• _Brief_:
All of the data needs to be repeated exactly.

········

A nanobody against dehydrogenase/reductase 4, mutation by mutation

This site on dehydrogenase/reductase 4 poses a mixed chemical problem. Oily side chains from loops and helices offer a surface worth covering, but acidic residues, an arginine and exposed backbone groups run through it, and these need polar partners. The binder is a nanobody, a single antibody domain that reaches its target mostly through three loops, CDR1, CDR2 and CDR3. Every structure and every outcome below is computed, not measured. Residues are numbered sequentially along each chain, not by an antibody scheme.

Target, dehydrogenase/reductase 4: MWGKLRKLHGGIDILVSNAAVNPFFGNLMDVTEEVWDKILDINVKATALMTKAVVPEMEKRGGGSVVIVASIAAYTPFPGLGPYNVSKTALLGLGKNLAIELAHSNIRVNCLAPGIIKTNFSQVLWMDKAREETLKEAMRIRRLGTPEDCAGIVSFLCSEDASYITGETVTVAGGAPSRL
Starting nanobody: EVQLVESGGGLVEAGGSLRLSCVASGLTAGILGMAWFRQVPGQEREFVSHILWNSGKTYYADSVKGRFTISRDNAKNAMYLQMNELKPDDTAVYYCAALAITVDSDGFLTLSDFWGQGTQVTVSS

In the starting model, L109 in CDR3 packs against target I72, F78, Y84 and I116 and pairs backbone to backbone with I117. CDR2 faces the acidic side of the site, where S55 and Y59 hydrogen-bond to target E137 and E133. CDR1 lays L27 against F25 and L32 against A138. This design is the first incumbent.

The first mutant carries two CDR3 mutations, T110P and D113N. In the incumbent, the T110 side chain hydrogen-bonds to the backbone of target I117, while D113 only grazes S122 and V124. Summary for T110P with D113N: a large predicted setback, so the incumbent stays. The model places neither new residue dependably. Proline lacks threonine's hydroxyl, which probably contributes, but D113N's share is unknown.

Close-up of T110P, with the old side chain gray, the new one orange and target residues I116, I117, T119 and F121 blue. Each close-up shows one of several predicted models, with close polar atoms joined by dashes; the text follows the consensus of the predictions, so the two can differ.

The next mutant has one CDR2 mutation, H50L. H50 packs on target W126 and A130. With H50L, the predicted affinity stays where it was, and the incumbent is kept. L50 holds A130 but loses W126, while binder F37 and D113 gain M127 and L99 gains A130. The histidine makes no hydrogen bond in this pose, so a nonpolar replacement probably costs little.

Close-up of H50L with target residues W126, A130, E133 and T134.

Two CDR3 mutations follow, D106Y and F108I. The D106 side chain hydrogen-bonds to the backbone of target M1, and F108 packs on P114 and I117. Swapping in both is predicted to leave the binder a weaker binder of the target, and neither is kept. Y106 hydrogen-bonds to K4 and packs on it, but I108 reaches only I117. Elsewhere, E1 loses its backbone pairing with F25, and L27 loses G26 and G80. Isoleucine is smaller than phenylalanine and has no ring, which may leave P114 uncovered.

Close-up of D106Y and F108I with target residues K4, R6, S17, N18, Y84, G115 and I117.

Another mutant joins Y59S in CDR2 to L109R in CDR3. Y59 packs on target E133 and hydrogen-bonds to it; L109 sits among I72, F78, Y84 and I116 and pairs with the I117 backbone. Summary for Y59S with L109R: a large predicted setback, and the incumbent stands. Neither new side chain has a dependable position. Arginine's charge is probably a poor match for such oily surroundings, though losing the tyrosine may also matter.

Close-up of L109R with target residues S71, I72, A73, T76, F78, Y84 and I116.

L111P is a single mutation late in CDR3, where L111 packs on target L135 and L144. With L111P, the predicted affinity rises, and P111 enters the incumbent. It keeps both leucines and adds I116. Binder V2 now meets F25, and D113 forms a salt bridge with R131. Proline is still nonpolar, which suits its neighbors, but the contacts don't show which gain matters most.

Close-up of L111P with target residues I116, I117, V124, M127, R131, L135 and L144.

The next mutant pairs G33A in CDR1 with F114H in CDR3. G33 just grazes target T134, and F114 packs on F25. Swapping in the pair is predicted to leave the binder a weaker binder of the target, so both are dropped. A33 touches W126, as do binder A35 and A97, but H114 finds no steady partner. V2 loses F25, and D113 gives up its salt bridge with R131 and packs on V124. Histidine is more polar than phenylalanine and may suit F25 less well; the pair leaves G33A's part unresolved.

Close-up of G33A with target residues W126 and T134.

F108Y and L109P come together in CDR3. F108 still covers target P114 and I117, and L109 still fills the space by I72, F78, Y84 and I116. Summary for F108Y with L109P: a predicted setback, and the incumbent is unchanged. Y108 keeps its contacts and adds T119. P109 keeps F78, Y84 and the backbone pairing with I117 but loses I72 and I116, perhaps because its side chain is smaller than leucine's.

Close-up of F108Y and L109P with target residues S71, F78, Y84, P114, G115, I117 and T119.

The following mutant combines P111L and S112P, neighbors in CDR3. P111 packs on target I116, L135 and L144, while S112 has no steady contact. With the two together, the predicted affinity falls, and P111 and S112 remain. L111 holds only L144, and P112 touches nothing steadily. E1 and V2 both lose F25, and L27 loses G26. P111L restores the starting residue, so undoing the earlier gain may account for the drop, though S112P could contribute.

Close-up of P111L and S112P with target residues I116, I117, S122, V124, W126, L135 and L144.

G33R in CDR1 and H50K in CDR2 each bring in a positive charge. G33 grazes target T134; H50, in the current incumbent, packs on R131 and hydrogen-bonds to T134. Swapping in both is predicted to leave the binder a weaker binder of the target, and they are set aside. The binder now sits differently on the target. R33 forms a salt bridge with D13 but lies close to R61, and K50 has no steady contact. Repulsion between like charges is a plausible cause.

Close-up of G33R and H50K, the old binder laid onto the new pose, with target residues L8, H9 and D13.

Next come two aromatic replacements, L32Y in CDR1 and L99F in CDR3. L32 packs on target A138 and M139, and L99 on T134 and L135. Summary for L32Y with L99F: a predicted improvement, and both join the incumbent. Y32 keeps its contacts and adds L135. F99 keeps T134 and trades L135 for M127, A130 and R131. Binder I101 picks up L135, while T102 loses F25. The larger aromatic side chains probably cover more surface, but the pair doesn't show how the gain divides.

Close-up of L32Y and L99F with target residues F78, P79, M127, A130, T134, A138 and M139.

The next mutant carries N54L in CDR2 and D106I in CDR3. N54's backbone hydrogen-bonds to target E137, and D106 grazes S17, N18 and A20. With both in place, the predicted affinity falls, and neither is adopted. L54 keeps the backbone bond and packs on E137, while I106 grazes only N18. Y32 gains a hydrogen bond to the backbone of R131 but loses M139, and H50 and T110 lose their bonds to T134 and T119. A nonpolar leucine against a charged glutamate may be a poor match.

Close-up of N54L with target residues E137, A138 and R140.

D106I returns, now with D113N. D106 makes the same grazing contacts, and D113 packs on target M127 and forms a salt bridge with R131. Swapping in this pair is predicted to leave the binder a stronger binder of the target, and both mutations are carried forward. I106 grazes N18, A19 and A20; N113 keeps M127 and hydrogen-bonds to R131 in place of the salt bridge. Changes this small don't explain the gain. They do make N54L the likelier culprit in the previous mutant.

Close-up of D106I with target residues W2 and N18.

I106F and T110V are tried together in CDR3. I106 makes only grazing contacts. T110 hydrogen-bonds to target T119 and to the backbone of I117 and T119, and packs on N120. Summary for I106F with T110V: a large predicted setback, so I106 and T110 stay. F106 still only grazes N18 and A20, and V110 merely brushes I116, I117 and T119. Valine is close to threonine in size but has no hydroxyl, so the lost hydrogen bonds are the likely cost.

········

• _Final answer_:
A nanobody against dehydrogenase/reductase 4, mutation by mutation

This site on dehydrogenase/reductase 4 poses a mixed chemical problem. Oily side chains from loops and helices offer a surface worth covering, but acidic residues, an arginine and exposed backbone groups run through it, and these need polar partners. The binder is a nanobody, a single antibody domain that reaches its target mostly through three loops, CDR1, CDR2 and CDR3. Every structure and every outcome below is computed, not measured. Residues are numbered sequentially along each chain, not by an antibody scheme.

Target, dehydrogenase/reductase 4: MWGKLRKLHGGIDILVSNAAVNPFFGNLMDVTEEVWDKILDINVKATALMTKAVVPEMEKRGGGSVVIVASIAAYTPFPGLGPYNVSKTALLGLGKNLAIELAHSNIRVNCLAPGIIKTNFSQVLWMDKAREETLKEAMRIRRLGTPEDCAGIVSFLCSEDASYITGETVTVAGGAPSRL
Starting nanobody: EVQLVESGGGLVEAGGSLRLSCVASGLTAGILGMAWFRQVPGQEREFVSHILWNSGKTYYADSVKGRFTISRDNAKNAMYLQMNELKPDDTAVYYCAALAITVDSDGFLTLSDFWGQGTQVTVSS

In the starting model, L109 in CDR3 packs against target I72, F78, Y84 and I116 and pairs backbone to backbone with I117. CDR2 faces the acidic side of the site, where S55 and Y59 hydrogen-bond to target E137 and E133. CDR1 lays L27 against F25 and L32 against A138. This design is the first incumbent.

The first mutant carries two CDR3 mutations, T110P and D113N. In the incumbent, the T110 side chain hydrogen-bonds to the backbone of target I117, while D113 only grazes S122 and V124. Summary for T110P with D113N: a large predicted setback, so the incumbent stays. The model places neither new residue dependably. Proline lacks threonine's hydroxyl, which probably contributes, but D113N's share is unknown.

Close-up of T110P, with the old side chain gray, the new one orange and target residues I116, I117, T119 and F121 blue. Each close-up shows one of several predicted models, with close polar atoms joined by dashes; the text follows the consensus of the predictions, so the two can differ.

The next mutant has one CDR2 mutation, H50L. H50 packs on target W126 and A130. With H50L, the predicted affinity stays where it was, and the incumbent is kept. L50 holds A130 but loses W126, while binder F37 and D113 gain M127 and L99 gains A130. The histidine makes no hydrogen bond in this pose, so a nonpolar replacement probably costs little.

Close-up of H50L with target residues W126, A130, E133 and T134.

Two CDR3 mutations follow, D106Y and F108I. The D106 side chain hydrogen-bonds to the backbone of target M1, and F108 packs on P114 and I117. Swapping in both is predicted to leave the binder a weaker binder of the target, and neither is kept. Y106 hydrogen-bonds to K4 and packs on it, but I108 reaches only I117. Elsewhere, E1 loses its backbone pairing with F25, and L27 loses G26 and G80. Isoleucine is smaller than phenylalanine and has no ring, which may leave P114 uncovered.

Close-up of D106Y and F108I with target residues K4, R6, S17, N18, Y84, G115 and I117.

Another mutant joins Y59S in CDR2 to L109R in CDR3. Y59 packs on target E133 and hydrogen-bonds to it; L109 sits among I72, F78, Y84 and I116 and pairs with the I117 backbone. Summary for Y59S with L109R: a large predicted setback, and the incumbent stands. Neither new side chain has a dependable position. Arginine's charge is probably a poor match for such oily surroundings, though losing the tyrosine may also matter.

Close-up of L109R with target residues S71, I72, A73, T76, F78, Y84 and I116.

L111P is a single mutation late in CDR3, where L111 packs on target L135 and L144. With L111P, the predicted affinity rises, and P111 enters the incumbent. It keeps both leucines and adds I116. Binder V2 now meets F25, and D113 forms a salt bridge with R131. Proline is still nonpolar, which suits its neighbors, but the contacts don't show which gain matters most.

Close-up of L111P with target residues I116, I117, V124, M127, R131, L135 and L144.

The next mutant pairs G33A in CDR1 with F114H in CDR3. G33 just grazes target T134, and F114 packs on F25. Swapping in the pair is predicted to leave the binder a weaker binder of the target, so both are dropped. A33 touches W126, as do binder A35 and A97, but H114 finds no steady partner. V2 loses F25, and D113 gives up its salt bridge with R131 and packs on V124. Histidine is more polar than phenylalanine and may suit F25 less well; the pair leaves G33A's part unresolved.

Close-up of G33A with target residues W126 and T134.

F108Y and L109P come together in CDR3. F108 still covers target P114 and I117, and L109 still fills the space by I72, F78, Y84 and I116. Summary for F108Y with L109P: a predicted setback, and the incumbent is unchanged. Y108 keeps its contacts and adds T119. P109 keeps F78, Y84 and the backbone pairing with I117 but loses I72 and I116, perhaps because its side chain is smaller than leucine's.

Close-up of F108Y and L109P with target residues S71, F78, Y84, P114, G115, I117 and T119.

The following mutant combines P111L and S112P, neighbors in CDR3. P111 packs on target I116, L135 and L144, while S112 has no steady contact. With the two together, the predicted affinity falls, and P111 and S112 remain. L111 holds only L144, and P112 touches nothing steadily. E1 and V2 both lose F25, and L27 loses G26. P111L restores the starting residue, so undoing the earlier gain may account for the drop, though S112P could contribute.

Close-up of P111L and S112P with target residues I116, I117, S122, V124, W126, L135 and L144.

G33R in CDR1 and H50K in CDR2 each bring in a positive charge. G33 grazes target T134; H50, in the current incumbent, packs on R131 and hydrogen-bonds to T134. Swapping in both is predicted to leave the binder a weaker binder of the target, and they are set aside. The binder now sits differently on the target. R33 forms a salt bridge with D13 but lies close to R61, and K50 has no steady contact. Repulsion between like charges is a plausible cause.

Close-up of G33R and H50K, the old binder laid onto the new pose, with target residues L8, H9 and D13.

Next come two aromatic replacements, L32Y in CDR1 and L99F in CDR3. L32 packs on target A138 and M139, and L99 on T134 and L135. Summary for L32Y with L99F: a predicted improvement, and both join the incumbent. Y32 keeps its contacts and adds L135. F99 keeps T134 and trades L135 for M127, A130 and R131. Binder I101 picks up L135, while T102 loses F25. The larger aromatic side chains probably cover more surface, but the pair doesn't show how the gain divides.

Close-up of L32Y and L99F with target residues F78, P79, M127, A130, T134, A138 and M139.

The next mutant carries N54L in CDR2 and D106I in CDR3. N54's backbone hydrogen-bonds to target E137, and D106 grazes S17, N18 and A20. With both in place, the predicted affinity falls, and neither is adopted. L54 keeps the backbone bond and packs on E137, while I106 grazes only N18. Y32 gains a hydrogen bond to the backbone of R131 but loses M139, and H50 and T110 lose their bonds to T134 and T119. A nonpolar leucine against a charged glutamate may be a poor match.

Close-up of N54L with target residues E137, A138 and R140.

D106I returns, now with D113N. D106 makes the same grazing contacts, and D113 packs on target M127 and forms a salt bridge with R131. Swapping in this pair is predicted to leave the binder a stronger binder of the target, and both mutations are carried forward. I106 grazes N18, A19 and A20; N113 keeps M127 and hydrogen-bonds to R131 in place of the salt bridge. Changes this small don't explain the gain. They do make N54L the likelier culprit in the previous mutant.

Close-up of D106I with target residues W2 and N18.

I106F and T110V are tried together in CDR3. I106 makes only grazing contacts. T110 hydrogen-bonds to target T119 and to the backbone of I117 and T119, and packs on N120. Summary for I106F with T110V: a large predicted setback, so I106 and T110 stay. F106 still only grazes N18 and A20, and V110 merely brushes I116, I117 and T119. Valine is close to threonine in size but has no hydroxyl, so the lost hydrogen bonds are the likely cost.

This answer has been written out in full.